島人は海岸近くに葬ったが変事が続くので神として改葬したのがこの神社。
春牧さとめぐりの会編「春牧里めぐり里語り読本」より要約

社殿の裏側に古い墓石がかたまっている

代々守ってきた宮司のものではないかと説明された。
昭和二十四年に安房村から分離した「春田」と「牧野」の農事組合が「春牧」集落となった。
それ以前から秋分の日に前岳の祠に参る登山は、盛久神社への祈りからはじまる。

↑境内に南国らしいアコウの木が長い根をたらしていた↑
**
春牧集落は屋久島の南東海岸に位置している。安房川が流れ込む南側の集落。

この川は昔から屋久島の奥に分け入るためのルートになっていた。
↑上の写真は水面から七十メートルに位置する松峰大橋から↑「ウラジロ」=シダの葉を飛ばそうとしております(^^)

これ、実際にやってみると紙飛行機のように川面に並行して滑空してゆく

***
屋久島の奥で切った木を海岸まで運ぶのに便利なルートは川。

川に沿って材木を輸送するトロッコ列車が建設され↓こんなふうに材木が運ばれていた

1922(大正十二年)に森林伐採のためにつくられた小杉谷集落までの十六キロが開通。
最盛期は二十六キロまで延長され、伐採が停止される1969(昭和四十四年)まで活発に利用されていた。

すぐ近くの自然公園は、実は杉の苗を育てていた。
伐採した後には、次の世代のために苗を植えることになっていたから。

今は各種めずらしい五葉松など↓


トロッコは実は現在もヤクデン(屋久島電工)が工事用に動かしている。
春牧のガイドさんは「とても眺めがよいから観光路線になるといいのに」と申されました。

****
1971(昭和四十六年)、安房中学の学生が土器がたくさん落ちているのを見つけたことから、大規模な縄文時代の住居跡が発見された。

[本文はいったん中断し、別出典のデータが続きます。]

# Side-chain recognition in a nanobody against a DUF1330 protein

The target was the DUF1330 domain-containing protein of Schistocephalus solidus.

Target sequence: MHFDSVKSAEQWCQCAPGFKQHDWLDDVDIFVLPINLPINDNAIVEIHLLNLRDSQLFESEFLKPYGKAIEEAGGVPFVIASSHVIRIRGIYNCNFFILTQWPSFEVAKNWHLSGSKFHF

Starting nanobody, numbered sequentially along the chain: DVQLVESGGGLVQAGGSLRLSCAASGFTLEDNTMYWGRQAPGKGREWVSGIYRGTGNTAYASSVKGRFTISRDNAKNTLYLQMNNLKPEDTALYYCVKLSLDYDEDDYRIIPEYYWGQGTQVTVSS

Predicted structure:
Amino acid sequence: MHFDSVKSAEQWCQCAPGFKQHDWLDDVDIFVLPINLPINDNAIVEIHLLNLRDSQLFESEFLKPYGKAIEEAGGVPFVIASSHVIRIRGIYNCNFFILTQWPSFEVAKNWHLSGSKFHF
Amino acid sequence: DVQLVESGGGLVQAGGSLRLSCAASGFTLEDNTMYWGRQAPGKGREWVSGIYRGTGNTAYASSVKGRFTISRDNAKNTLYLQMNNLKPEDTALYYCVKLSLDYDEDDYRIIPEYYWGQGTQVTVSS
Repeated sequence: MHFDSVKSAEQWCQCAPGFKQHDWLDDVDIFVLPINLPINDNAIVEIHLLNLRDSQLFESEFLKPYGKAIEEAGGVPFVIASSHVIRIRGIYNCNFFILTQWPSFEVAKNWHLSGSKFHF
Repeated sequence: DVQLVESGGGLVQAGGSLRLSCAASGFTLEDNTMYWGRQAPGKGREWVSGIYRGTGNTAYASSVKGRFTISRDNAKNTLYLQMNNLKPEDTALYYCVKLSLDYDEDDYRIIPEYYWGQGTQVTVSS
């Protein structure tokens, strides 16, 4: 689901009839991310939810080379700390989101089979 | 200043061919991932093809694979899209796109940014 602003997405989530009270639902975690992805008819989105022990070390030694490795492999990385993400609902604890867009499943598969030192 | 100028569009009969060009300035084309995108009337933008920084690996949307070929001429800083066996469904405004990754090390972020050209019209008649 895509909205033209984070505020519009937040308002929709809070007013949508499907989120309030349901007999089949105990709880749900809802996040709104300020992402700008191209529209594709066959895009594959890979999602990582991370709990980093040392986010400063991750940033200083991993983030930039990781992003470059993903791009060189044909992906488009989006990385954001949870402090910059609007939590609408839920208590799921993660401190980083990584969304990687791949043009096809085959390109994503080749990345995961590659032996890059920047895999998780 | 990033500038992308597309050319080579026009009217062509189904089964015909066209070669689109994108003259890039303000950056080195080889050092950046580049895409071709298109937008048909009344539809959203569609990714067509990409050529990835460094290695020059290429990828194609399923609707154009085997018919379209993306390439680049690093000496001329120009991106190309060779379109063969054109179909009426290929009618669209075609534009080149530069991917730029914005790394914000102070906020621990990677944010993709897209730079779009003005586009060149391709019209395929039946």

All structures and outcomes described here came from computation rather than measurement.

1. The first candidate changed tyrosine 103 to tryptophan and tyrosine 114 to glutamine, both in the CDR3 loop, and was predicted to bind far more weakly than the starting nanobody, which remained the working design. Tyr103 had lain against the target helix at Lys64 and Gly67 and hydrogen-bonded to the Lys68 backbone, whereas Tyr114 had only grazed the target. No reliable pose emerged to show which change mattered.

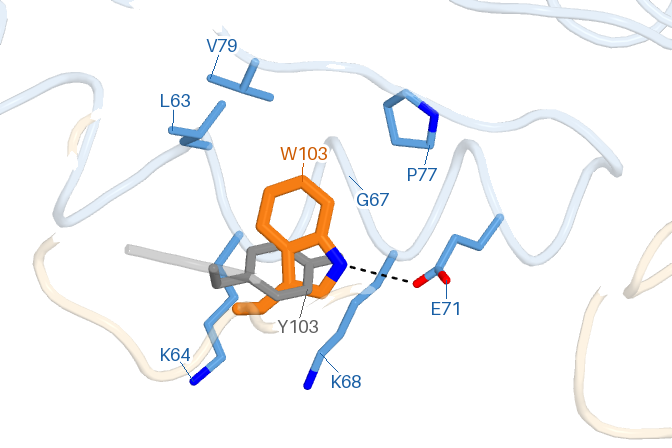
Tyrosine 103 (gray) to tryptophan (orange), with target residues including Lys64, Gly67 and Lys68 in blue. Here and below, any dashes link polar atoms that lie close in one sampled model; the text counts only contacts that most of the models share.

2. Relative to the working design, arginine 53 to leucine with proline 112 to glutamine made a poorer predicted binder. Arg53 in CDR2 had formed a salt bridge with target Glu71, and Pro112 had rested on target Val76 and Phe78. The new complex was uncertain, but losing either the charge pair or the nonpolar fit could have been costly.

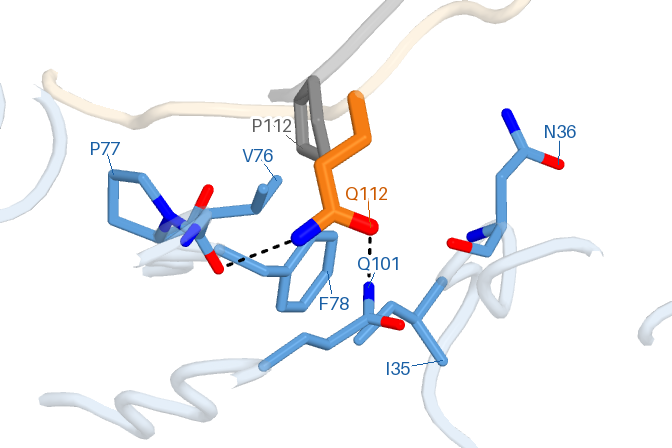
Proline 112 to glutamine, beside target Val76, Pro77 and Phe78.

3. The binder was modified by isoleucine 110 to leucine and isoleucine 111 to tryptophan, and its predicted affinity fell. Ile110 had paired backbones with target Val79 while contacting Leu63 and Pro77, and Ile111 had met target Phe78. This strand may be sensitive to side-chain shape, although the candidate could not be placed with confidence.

その数最大二百六十基におよぶと推察され、横峯縄文遺跡と名付けられた。

大規模な発掘が行われたがその跡地はほったらかしになり、地元の有志が縄文人の住居をコツコツ復元している。
発掘物は大学に持っていかれそうになったものをなんとか取り戻したが、展示公開への道は遠いようだ。
*****
最後に、ガイドさんが自分の畑につれていってくださった。

↑サルや鹿が入らないようにしっかり防護柵↑

中で見せてくださったこれは…

おお、さっき食べたパッションフルーツ!

こんなふうにできていたのか~。